In January 2008, CBP proposed a new interpretation of US law under which the transaction value would be the price paid in the last sale occurring prior to the introduction of goods into the United States, instead of the first sale. (For more information, see our article, "The First Shall Be Last: US Customs Proposal Would Broadly Increase Tariffs on US Imports".) As result of that interpretation, importers would have been required to value their merchandise based on the price paid by the US importer to a foreign intermediary, rather than on the price paid by the foreign intermediary to the foreign manufacturer. Importers were concerned that this "last sale" interpretation would always result in an increase in the transaction value of goods and therefore higher import duties. 

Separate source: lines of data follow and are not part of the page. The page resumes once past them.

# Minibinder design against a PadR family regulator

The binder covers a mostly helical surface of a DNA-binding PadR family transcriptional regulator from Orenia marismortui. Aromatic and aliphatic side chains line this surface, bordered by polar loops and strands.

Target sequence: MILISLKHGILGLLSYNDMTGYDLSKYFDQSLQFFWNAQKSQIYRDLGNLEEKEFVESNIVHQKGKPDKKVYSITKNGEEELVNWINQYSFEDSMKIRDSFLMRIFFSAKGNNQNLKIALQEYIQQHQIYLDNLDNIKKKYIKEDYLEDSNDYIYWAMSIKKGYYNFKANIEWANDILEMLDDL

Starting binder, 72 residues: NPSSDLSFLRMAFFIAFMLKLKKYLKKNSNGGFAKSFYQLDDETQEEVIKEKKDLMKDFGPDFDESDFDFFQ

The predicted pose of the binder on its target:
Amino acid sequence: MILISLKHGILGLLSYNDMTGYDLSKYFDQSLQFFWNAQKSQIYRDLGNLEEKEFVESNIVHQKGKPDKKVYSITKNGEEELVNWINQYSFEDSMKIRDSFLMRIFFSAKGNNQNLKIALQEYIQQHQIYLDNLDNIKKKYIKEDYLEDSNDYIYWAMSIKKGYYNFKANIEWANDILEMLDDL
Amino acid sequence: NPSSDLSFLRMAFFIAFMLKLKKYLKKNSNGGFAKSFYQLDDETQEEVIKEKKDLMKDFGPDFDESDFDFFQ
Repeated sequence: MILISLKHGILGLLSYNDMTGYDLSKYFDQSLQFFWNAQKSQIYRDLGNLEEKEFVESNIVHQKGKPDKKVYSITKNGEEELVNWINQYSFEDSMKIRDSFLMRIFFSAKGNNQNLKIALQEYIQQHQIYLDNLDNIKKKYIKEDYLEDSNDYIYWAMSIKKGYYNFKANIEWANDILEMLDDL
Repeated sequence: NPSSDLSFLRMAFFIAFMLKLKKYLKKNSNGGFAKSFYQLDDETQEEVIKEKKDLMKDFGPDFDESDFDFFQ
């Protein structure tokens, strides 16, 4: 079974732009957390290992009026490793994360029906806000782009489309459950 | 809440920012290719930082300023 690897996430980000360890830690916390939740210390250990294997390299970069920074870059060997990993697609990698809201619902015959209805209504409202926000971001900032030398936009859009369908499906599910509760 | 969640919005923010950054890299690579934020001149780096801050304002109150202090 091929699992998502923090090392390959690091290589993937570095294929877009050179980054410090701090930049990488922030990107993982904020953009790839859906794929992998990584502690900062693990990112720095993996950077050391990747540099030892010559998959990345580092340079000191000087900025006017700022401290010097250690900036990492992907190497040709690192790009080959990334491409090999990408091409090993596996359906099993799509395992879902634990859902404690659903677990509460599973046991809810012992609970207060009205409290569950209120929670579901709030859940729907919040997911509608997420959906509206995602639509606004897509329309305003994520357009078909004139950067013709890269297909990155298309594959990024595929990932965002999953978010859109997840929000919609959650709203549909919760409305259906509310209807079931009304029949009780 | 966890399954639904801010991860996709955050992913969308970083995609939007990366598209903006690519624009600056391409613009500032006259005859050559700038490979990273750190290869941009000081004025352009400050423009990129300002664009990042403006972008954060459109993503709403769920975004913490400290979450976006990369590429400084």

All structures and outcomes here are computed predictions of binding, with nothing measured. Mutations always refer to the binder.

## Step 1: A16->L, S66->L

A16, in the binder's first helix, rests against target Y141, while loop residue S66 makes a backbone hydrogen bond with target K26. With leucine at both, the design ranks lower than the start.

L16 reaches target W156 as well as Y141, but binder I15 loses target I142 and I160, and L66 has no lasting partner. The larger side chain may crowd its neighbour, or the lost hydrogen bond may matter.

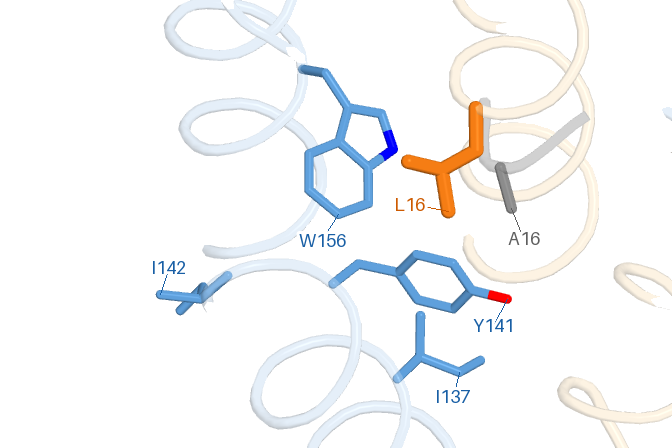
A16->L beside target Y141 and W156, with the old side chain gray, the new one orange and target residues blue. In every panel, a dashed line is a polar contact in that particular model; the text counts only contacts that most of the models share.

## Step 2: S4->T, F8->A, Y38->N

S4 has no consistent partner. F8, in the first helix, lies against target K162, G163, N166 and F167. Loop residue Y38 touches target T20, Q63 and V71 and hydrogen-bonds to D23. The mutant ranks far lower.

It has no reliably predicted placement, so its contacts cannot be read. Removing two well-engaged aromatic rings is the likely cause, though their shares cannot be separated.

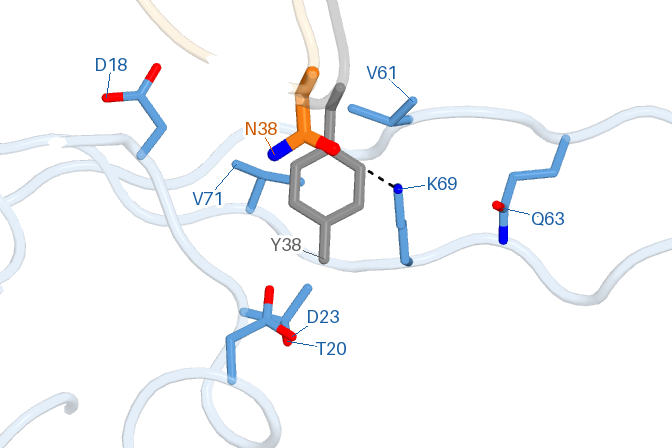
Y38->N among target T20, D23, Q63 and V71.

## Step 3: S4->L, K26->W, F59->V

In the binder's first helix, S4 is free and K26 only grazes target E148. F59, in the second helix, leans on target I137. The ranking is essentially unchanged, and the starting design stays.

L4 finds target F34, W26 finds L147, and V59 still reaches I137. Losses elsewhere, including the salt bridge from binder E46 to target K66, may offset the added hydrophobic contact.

After CBP announced its proposed new interpretation in 2008, Congress passed legislation requiring the US International Trade Commission (ITC) to review the use of the first sale rule. (For more information, see our article, "Investigation Initiated Into Use of First Sale Rule for Customs Valuation of US Imports".) The ITC found that although the first sale rule was used by fewer than 10 percent of importers, the rule was used most frequently by importers of high-tariff goods such as apparel and footwear. Not surprisingly, apparel and retail groups were the most vocal opponents of the proposed change. Their efforts, as well as those of other US importers, successfully halted a change that would have raised costs for American businesses and, ultimately, American consumers.